TASK PROMPT: The data below should be restated word for word, pictures omitted.

Start of STORED DATA

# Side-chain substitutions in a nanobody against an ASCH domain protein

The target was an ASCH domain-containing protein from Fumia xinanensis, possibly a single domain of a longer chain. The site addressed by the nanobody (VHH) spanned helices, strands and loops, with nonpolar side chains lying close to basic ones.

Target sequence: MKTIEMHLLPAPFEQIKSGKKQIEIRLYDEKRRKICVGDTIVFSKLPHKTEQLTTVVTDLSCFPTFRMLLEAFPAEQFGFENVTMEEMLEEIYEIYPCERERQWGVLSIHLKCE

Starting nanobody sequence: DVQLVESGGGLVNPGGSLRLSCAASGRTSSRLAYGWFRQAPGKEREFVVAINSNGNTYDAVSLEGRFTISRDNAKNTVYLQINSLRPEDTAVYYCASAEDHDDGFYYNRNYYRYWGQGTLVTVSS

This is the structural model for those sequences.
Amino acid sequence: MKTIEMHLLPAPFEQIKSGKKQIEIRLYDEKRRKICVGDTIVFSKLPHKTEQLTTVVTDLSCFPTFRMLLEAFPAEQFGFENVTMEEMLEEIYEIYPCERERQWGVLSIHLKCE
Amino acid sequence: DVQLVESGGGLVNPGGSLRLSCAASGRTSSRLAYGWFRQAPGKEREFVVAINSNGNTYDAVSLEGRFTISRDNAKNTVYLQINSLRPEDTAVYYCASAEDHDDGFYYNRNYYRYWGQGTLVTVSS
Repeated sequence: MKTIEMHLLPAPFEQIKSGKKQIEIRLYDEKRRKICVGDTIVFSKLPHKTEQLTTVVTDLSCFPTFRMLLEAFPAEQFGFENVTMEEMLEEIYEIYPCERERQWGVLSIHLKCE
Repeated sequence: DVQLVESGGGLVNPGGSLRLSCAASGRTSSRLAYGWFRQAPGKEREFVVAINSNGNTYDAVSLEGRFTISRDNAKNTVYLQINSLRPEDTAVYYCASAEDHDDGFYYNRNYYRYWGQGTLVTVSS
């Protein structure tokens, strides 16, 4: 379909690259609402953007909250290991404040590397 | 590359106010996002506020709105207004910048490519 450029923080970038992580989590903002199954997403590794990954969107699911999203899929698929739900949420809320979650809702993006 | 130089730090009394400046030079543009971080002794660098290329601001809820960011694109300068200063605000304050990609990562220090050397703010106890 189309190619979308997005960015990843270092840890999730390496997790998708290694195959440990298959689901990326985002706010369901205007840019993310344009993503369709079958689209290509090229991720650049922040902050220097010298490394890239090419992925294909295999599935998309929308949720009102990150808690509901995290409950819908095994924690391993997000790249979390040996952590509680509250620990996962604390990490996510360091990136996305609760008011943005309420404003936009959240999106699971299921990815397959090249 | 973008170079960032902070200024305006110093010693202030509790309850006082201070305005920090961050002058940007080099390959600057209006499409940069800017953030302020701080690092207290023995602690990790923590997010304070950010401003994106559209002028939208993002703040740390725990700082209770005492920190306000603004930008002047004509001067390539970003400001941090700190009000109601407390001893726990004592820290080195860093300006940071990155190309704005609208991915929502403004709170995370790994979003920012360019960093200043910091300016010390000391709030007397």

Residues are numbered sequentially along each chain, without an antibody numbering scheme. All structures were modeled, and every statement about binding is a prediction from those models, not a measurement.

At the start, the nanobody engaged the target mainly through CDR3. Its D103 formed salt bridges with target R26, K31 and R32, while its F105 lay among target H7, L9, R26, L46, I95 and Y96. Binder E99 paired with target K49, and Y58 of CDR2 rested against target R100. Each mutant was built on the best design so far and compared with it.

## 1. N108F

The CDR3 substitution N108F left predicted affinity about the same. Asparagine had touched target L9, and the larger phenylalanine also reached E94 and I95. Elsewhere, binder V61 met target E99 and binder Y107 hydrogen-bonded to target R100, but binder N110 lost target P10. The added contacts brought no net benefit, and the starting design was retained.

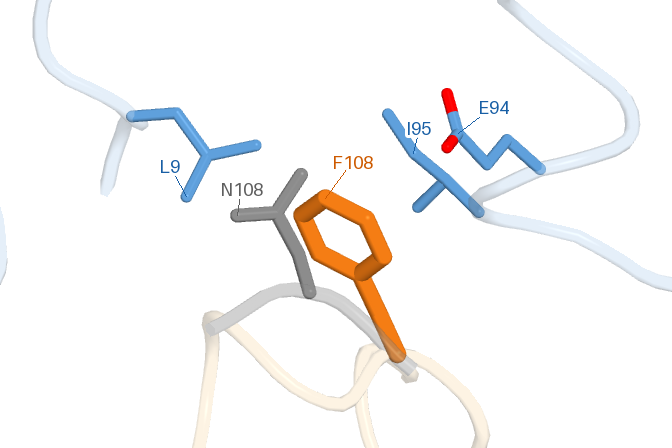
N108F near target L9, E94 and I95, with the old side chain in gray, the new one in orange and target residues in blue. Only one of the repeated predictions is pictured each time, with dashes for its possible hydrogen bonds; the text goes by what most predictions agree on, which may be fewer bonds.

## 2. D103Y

End of STORED DATA

EXPECTED ANSWER:
# Side-chain substitutions in a nanobody against an ASCH domain protein

The target was an ASCH domain-containing protein from Fumia xinanensis, possibly a single domain of a longer chain. The site addressed by the nanobody (VHH) spanned helices, strands and loops, with nonpolar side chains lying close to basic ones.

Target sequence: MKTIEMHLLPAPFEQIKSGKKQIEIRLYDEKRRKICVGDTIVFSKLPHKTEQLTTVVTDLSCFPTFRMLLEAFPAEQFGFENVTMEEMLEEIYEIYPCERERQWGVLSIHLKCE

Starting nanobody sequence: DVQLVESGGGLVNPGGSLRLSCAASGRTSSRLAYGWFRQAPGKEREFVVAINSNGNTYDAVSLEGRFTISRDNAKNTVYLQINSLRPEDTAVYYCASAEDHDDGFYYNRNYYRYWGQGTLVTVSS

This is the structural model for those sequences.
Amino acid sequence: MKTIEMHLLPAPFEQIKSGKKQIEIRLYDEKRRKICVGDTIVFSKLPHKTEQLTTVVTDLSCFPTFRMLLEAFPAEQFGFENVTMEEMLEEIYEIYPCERERQWGVLSIHLKCE
Amino acid sequence: DVQLVESGGGLVNPGGSLRLSCAASGRTSSRLAYGWFRQAPGKEREFVVAINSNGNTYDAVSLEGRFTISRDNAKNTVYLQINSLRPEDTAVYYCASAEDHDDGFYYNRNYYRYWGQGTLVTVSS
Repeated sequence: MKTIEMHLLPAPFEQIKSGKKQIEIRLYDEKRRKICVGDTIVFSKLPHKTEQLTTVVTDLSCFPTFRMLLEAFPAEQFGFENVTMEEMLEEIYEIYPCERERQWGVLSIHLKCE
Repeated sequence: DVQLVESGGGLVNPGGSLRLSCAASGRTSSRLAYGWFRQAPGKEREFVVAINSNGNTYDAVSLEGRFTISRDNAKNTVYLQINSLRPEDTAVYYCASAEDHDDGFYYNRNYYRYWGQGTLVTVSS
């Protein structure tokens, strides 16, 4: 379909690259609402953007909250290991404040590397 | 590359106010996002506020709105207004910048490519 450029923080970038992580989590903002199954997403590794990954969107699911999203899929698929739900949420809320979650809702993006 | 130089730090009394400046030079543009971080002794660098290329601001809820960011694109300068200063605000304050990609990562220090050397703010106890 189309190619979308997005960015990843270092840890999730390496997790998708290694195959440990298959689901990326985002706010369901205007840019993310344009993503369709079958689209290509090229991720650049922040902050220097010298490394890239090419992925294909295999599935998309929308949720009102990150808690509901995290409950819908095994924690391993997000790249979390040996952590509680509250620990996962604390990490996510360091990136996305609760008011943005309420404003936009959240999106699971299921990815397959090249 | 973008170079960032902070200024305006110093010693202030509790309850006082201070305005920090961050002058940007080099390959600057209006499409940069800017953030302020701080690092207290023995602690990790923590997010304070950010401003994106559209002028939208993002703040740390725990700082209770005492920190306000603004930008002047004509001067390539970003400001941090700190009000109601407390001893726990004592820290080195860093300006940071990155190309704005609208991915929502403004709170995370790994979003920012360019960093200043910091300016010390000391709030007397």

Residues are numbered sequentially along each chain, without an antibody numbering scheme. All structures were modeled, and every statement about binding is a prediction from those models, not a measurement.

At the start, the nanobody engaged the target mainly through CDR3. Its D103 formed salt bridges with target R26, K31 and R32, while its F105 lay among target H7, L9, R26, L46, I95 and Y96. Binder E99 paired with target K49, and Y58 of CDR2 rested against target R100. Each mutant was built on the best design so far and compared with it.

## 1. N108F

The CDR3 substitution N108F left predicted affinity about the same. Asparagine had touched target L9, and the larger phenylalanine also reached E94 and I95. Elsewhere, binder V61 met target E99 and binder Y107 hydrogen-bonded to target R100, but binder N110 lost target P10. The added contacts brought no net benefit, and the starting design was retained.

N108F near target L9, E94 and I95, with the old side chain in gray, the new one in orange and target residues in blue. Only one of the repeated predictions is pictured each time, with dashes for its possible hydrogen bonds; the text goes by what most predictions agree on, which may be fewer bonds.

## 2. D103Y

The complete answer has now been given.